Thursday, January 3, 2013

"The Piers Are Pummelled By The Waves"

The ode by Horace that I discussed in my previous post contains an image of a tempestuous Tyrrhenian Sea in winter.  In Derek Mahon's translation of the ode, the winter is described as one that "flings the high Tyrrhenian waves on the stone piers."  Louis MacNeice uses similar imagery in his translation:  the winter "on the ramparts of rock is exhausting the battering waves."

Something about the wind-tossed Tyrrhenian waves pounding the shore seemed vaguely familiar.  At my age, these inklings sometimes remain inchoate.  However, if I wait patiently, what I am looking for may arrive unexpectedly.  I eventually remembered the following poem by W. H. Auden.

                                Richard Eurich, "Marine Harvest" (1949)

            The Fall of Rome

The piers are pummelled by the waves;
In a lonely field the rain
Lashes an abandoned train;
Outlaws fill the mountain caves.

Fantastic grow the evening gowns;
Agents of the Fisc pursue
Absconding tax-defaulters through
The sewers of provincial towns.

Private rites of magic send
The temple prostitutes to sleep;
All the literati keep
An imaginary friend.

Cerebrotonic Cato may
Extol the Ancient Disciplines,
But the muscle-bound Marines
Mutiny for food and pay.

Caesar's double-bed is warm
As an unimportant clerk
On a pink official form.

Unendowed with wealth or pity,
Little birds with scarlet legs,
Sitting on their speckled eggs,
Eye each flu-infected city.

Altogether elsewhere, vast
Herds of reindeer move across
Miles and miles of golden moss,
Silently and very fast.

W. H. Auden, Nones (1951).  Auden wrote the poem in 1947.

I'm afraid that I have no arcane or profound parallels of any sort to draw between Auden and Horace.  I was only thinking of the waves of the Tyrrhenian Sea ("mare Tyrrhenum") crashing upon piers in winter.

                       Richard Eurich, "Coast Scene with a Rainbow" (1952)


Eric Thomson said...

As a translation of Horace's 'debilitat', Mahon's 'fling' is wide of the mark, not that it makes his version any the less forceful, but it does force the original.
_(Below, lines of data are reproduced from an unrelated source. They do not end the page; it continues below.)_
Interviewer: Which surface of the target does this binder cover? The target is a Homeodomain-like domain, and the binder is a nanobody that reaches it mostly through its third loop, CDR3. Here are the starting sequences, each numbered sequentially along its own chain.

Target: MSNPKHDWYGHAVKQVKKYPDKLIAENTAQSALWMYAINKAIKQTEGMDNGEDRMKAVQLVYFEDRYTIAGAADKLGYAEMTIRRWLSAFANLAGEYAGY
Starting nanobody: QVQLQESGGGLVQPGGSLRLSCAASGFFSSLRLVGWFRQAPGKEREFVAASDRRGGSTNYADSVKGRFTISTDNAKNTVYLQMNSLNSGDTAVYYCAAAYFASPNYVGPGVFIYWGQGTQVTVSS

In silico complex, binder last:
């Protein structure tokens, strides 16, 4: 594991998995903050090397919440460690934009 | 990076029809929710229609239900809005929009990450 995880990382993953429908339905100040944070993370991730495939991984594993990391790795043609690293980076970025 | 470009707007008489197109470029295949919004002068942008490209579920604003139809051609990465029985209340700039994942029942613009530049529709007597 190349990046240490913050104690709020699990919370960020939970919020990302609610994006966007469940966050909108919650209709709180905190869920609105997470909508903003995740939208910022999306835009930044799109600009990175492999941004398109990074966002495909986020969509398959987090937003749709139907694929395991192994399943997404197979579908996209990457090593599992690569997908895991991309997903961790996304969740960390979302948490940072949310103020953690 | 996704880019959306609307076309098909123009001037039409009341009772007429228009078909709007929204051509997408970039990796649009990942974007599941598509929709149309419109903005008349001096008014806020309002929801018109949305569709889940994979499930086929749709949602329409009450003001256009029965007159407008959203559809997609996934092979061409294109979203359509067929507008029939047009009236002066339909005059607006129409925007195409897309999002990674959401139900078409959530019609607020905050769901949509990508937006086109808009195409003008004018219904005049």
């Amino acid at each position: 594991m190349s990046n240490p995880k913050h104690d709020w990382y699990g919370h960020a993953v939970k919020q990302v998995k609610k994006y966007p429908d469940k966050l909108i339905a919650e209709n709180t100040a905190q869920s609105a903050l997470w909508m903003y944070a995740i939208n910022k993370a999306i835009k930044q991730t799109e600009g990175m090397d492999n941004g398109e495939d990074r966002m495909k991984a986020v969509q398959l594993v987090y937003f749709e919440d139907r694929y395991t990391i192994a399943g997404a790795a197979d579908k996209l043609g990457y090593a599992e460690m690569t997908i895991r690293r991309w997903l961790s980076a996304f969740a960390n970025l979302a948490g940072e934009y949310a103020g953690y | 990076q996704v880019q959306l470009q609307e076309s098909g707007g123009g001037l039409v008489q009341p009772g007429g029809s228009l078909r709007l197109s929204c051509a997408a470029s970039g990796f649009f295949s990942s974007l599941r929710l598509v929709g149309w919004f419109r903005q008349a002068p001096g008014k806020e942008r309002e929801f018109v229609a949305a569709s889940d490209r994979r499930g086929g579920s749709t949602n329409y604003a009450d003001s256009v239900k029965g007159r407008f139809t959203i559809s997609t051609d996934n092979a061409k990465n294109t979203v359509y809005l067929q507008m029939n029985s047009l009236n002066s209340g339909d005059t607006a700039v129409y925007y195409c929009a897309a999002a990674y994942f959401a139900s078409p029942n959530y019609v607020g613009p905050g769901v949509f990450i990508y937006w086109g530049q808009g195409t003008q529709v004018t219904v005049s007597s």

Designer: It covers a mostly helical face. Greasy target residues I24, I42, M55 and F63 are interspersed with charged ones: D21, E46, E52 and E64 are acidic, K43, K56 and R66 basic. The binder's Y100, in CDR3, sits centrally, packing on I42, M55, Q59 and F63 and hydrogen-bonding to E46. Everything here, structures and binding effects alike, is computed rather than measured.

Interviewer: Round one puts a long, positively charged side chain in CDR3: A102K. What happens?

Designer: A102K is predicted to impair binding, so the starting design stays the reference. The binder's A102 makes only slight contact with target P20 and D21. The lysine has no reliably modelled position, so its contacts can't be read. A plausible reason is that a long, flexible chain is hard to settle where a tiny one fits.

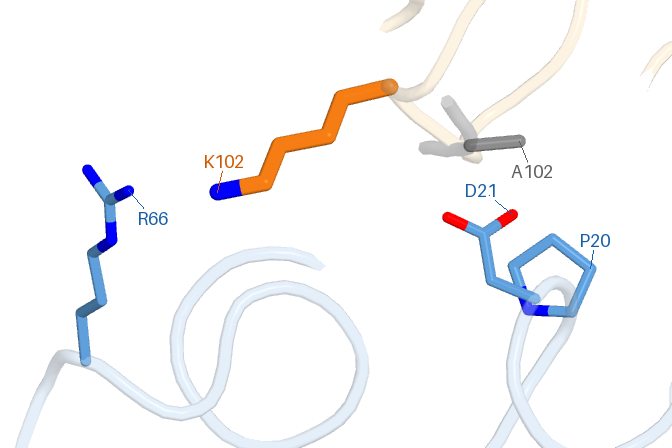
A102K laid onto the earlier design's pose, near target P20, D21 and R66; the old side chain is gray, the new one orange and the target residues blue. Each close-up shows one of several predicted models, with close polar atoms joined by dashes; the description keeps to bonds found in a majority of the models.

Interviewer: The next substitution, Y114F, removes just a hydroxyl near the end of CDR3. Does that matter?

For Horace, it's the sea rather than the piers (which are not even that - 'oppositis pumicibus') that receives the pummelling, worn out by a surf(eit) of wearing away at stone barricades in winter. 
For the late Auden, Horace was the 'adroitest of makers'. By an odd coincidence, I went in search of him yesterday on the Esquiline, in the Auditorium of Maecenas ('chiuso' but fortunately I'd been before) Tomorrow we'll be flying over the Tyrrhenian Sea, unpummelled I hope. The Romans had no such luck.

Stephen Pentz said...

Eric Thomson: it's good to hear from you again.

I appreciate your pointing out the distinction between Horace and Mahon's version of Horace -- perhaps Mahon had Auden in the back of his mind!

I hope that your journey over mare Tyrrhenum went well. Happy New Year.